Nachruf auf Wilhelm Totok (1921 – 2017)

Direktor der Niedersächsischen Landesbibliothek 1962 – 1986

Im Mai dieses Jahres verstarb Prof. Dr. Wilhelm Totok, der frühere langjährige Direktor der Niedersächsischen Landesbibliothek, im 96. Lebensjahr. Mit ihm hat das deutsche Bibliothekswesen den vielleicht letzten Vertreter einer Bibliothekarsgeneration verloren, die eine zwischenzeitlich untergegangene Epoche repräsentierte. Wilhelm Totok wurde am 12.09.1921 in Rumänien geboren, wuchs zweisprachig auf und studierte in den Kriegs- und Nachkriegsjahren in Marburg und zeitweise auch in Wien Germanistik, klassische Philologie, Geschichte und Philosophie. Hinsichtlich dieser wissenschaftlichen Ausrichtung stand er damit ganz in der Tradition so berühmter Vorgänger wie etwa Fritz Milkau oder Georg Leyh und war damit zugleich ein eindeutiger Vertreter des klassischen Bildungsbürgertums.

Seine bibliothekarische Laufbahn begann er 1949 an der Stadt- und Universitätsbibliothek in Frankfurt am Main, die damals noch die „Deutsche Bibliothek“ als Unterabteilung beherbergte. Dorthin wechselte er 1951, um dann anschließend (1957) an die UB Marburg zu gehen. 1962 dann wurde er Direktor der Niedersächsischen Landesbibliothek; dieses Amt hatte er bis zu seinem Ausscheiden aus dem aktiven Dienst 1986 inne.

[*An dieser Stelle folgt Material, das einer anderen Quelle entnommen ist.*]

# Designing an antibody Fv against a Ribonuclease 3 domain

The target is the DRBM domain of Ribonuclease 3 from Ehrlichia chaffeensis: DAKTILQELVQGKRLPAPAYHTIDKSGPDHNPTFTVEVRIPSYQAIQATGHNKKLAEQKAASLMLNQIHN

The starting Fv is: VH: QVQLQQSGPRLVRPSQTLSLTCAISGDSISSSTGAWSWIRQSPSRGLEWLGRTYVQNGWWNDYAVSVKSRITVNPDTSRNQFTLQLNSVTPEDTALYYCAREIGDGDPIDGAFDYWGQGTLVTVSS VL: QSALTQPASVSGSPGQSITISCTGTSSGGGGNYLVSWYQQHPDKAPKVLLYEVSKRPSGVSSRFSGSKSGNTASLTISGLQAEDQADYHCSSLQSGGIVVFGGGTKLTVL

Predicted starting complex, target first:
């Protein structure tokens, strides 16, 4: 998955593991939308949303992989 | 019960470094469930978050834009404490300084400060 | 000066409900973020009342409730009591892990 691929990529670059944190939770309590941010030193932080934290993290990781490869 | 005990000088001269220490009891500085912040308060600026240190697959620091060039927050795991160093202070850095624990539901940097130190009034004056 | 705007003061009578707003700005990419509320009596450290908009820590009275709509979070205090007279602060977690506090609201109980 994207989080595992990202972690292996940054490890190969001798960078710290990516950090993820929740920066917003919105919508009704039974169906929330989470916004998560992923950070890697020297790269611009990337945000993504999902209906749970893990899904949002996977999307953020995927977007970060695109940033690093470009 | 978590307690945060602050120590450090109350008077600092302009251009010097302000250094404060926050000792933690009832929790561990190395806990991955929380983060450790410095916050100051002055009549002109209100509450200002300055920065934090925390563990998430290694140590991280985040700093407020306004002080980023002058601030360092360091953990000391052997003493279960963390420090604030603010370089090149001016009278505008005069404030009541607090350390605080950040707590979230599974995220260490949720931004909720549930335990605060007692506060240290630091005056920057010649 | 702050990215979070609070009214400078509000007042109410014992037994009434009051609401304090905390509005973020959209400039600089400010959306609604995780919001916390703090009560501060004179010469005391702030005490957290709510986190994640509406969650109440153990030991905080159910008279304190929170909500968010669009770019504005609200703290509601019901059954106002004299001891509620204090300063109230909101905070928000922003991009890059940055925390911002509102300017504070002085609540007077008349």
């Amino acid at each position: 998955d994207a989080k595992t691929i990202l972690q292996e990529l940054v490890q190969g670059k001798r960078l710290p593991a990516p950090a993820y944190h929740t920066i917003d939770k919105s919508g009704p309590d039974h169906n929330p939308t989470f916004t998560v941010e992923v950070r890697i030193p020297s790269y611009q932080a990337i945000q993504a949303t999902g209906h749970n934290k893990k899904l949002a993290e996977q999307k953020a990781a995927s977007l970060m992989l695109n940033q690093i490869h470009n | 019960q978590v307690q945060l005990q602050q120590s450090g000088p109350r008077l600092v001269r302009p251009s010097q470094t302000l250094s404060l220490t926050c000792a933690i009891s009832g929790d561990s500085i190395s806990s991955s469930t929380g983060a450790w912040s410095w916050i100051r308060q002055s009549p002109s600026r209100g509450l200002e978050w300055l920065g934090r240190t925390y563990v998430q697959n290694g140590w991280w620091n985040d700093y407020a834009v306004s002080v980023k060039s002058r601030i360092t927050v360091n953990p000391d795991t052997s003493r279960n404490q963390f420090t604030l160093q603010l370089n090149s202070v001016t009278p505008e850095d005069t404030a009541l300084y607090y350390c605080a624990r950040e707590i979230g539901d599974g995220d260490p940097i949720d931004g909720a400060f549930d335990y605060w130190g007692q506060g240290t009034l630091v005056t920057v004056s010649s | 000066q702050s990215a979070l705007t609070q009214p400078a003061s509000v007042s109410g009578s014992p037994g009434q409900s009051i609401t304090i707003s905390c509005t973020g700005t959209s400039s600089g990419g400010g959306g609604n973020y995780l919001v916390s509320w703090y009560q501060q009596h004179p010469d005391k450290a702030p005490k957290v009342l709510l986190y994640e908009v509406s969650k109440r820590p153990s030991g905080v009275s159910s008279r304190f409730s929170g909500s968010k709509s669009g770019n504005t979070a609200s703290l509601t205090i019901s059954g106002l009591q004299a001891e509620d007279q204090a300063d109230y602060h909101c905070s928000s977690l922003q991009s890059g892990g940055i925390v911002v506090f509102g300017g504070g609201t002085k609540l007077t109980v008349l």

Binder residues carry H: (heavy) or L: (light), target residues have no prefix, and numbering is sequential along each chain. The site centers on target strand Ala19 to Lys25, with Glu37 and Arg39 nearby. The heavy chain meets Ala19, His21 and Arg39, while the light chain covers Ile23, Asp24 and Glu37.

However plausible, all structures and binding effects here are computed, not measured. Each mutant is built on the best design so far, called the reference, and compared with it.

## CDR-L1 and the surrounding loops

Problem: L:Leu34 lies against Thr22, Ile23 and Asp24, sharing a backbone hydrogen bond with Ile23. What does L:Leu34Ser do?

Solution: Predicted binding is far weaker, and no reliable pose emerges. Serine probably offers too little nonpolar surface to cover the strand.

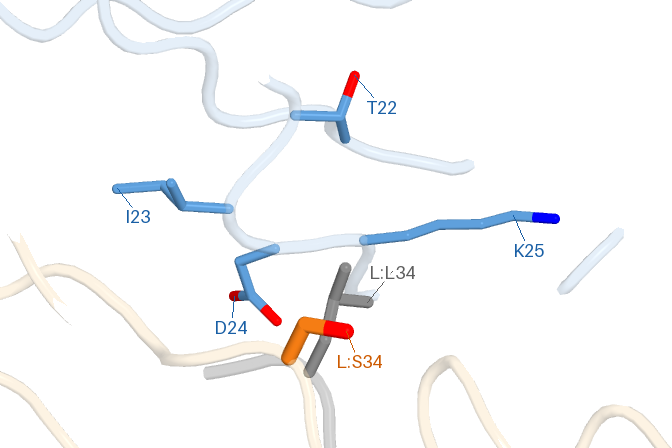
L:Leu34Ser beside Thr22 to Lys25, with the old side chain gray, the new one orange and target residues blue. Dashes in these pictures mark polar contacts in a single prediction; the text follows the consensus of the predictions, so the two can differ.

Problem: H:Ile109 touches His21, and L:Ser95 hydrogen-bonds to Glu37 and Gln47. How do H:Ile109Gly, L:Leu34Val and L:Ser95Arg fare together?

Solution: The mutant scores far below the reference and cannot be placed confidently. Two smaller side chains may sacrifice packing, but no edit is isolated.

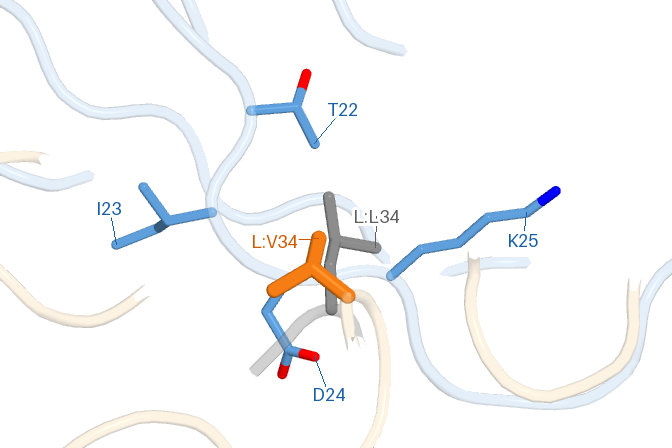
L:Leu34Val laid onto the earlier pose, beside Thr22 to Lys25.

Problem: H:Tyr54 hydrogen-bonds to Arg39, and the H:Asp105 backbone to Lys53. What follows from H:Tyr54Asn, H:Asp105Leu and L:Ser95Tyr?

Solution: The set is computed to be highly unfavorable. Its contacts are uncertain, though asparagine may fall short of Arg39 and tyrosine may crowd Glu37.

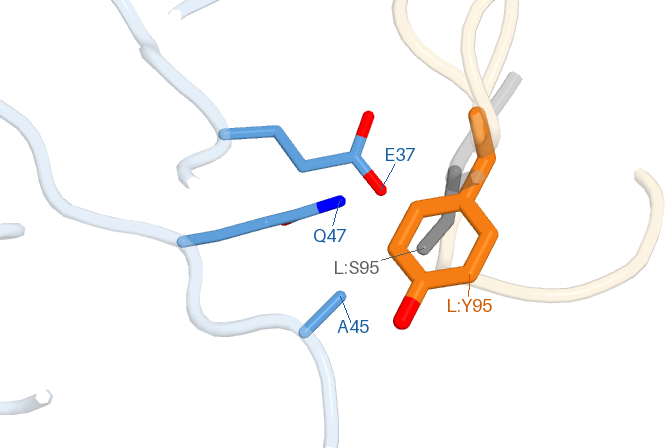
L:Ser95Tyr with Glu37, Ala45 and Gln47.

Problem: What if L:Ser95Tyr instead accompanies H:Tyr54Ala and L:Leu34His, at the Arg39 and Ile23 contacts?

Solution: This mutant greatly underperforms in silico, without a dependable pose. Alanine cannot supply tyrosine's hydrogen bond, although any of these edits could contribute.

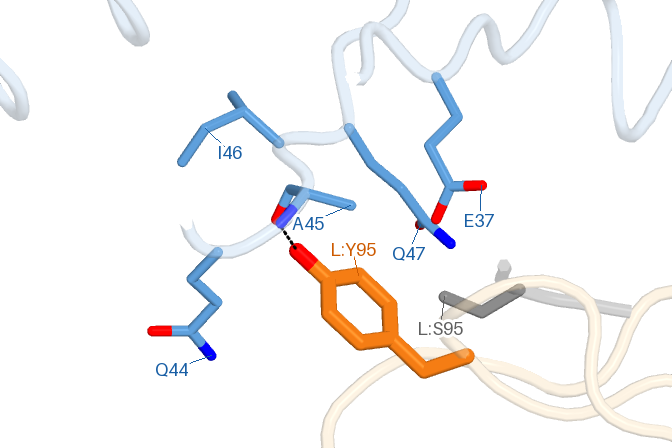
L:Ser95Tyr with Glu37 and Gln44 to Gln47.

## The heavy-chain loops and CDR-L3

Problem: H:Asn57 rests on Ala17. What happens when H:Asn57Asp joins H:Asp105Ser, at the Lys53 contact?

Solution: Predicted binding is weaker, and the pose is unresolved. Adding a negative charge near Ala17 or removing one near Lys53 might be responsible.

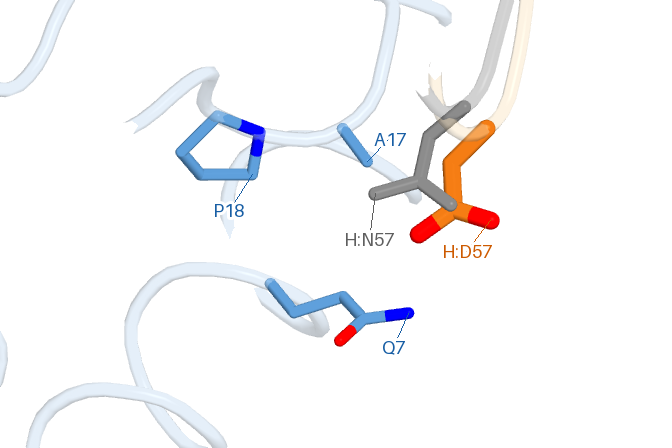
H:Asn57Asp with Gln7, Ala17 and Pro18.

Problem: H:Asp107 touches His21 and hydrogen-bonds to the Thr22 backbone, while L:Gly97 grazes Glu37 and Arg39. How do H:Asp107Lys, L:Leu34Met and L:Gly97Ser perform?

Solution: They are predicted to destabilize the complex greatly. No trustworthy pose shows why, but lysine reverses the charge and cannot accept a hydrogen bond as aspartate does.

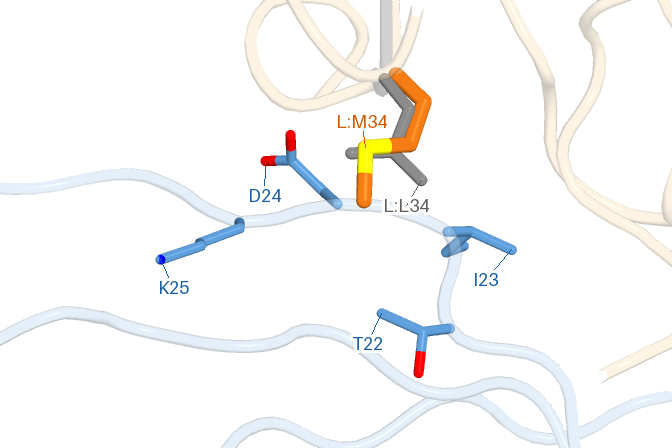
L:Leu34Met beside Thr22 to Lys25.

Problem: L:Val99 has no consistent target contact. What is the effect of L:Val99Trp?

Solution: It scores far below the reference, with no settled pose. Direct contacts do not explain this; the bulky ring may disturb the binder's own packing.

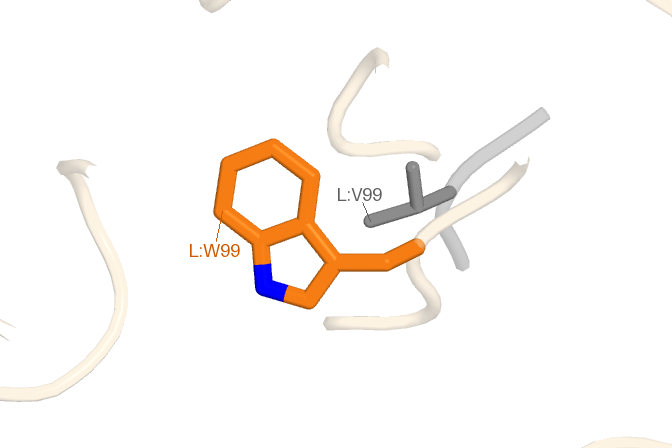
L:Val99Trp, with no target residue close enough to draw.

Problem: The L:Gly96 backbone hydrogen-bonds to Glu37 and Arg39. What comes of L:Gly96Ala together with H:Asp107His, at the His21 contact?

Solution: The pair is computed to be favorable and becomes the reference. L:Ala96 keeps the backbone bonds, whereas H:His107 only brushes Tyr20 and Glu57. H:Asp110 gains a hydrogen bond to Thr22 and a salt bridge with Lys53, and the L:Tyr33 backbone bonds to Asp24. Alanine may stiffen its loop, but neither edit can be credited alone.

Wilhelm Totok im Jahr 2002

Für die älteren unter uns ist sicherlich mit dem Namen Totok untrennbar das „Handbuch der bibliographischen Nachschlagewerke“ verbunden – für die angehenden Bibliothekarinnen und Bibliothekare zwischen 1960 und 1990 der Klassiker der beruflichen Ausbildung. In einer Zeit ohne Internet, Suchmaschinen und ohne Discovery Systeme, in einer Zeit, in der ein prägendes Element der Bibliotheken noch der Kartenkatalog war, lieferte das Handbuch die Basisinformation, um sich fachspezifisch oder auch gattungsbezogen überhaupt erst auf die Suche nach weiteren Informationsquellen begeben zu können. Das Handbuch, im Regal durch seinen auffallenden „klostermanngrauen“ Umschlag schon weithin sichtbar, erschien zwischen 1959 und 1984 teilweise mit unterschiedlichen Co-Herausgebern (Rolf Weitzel, Karl Heinz Weimann, Hans-Jürgen Kernchen) in insgesamt sechs Auflagen, ehe es dem neuen Zeitgeist Tribut zollen musste und nach und nach obsolet wurde.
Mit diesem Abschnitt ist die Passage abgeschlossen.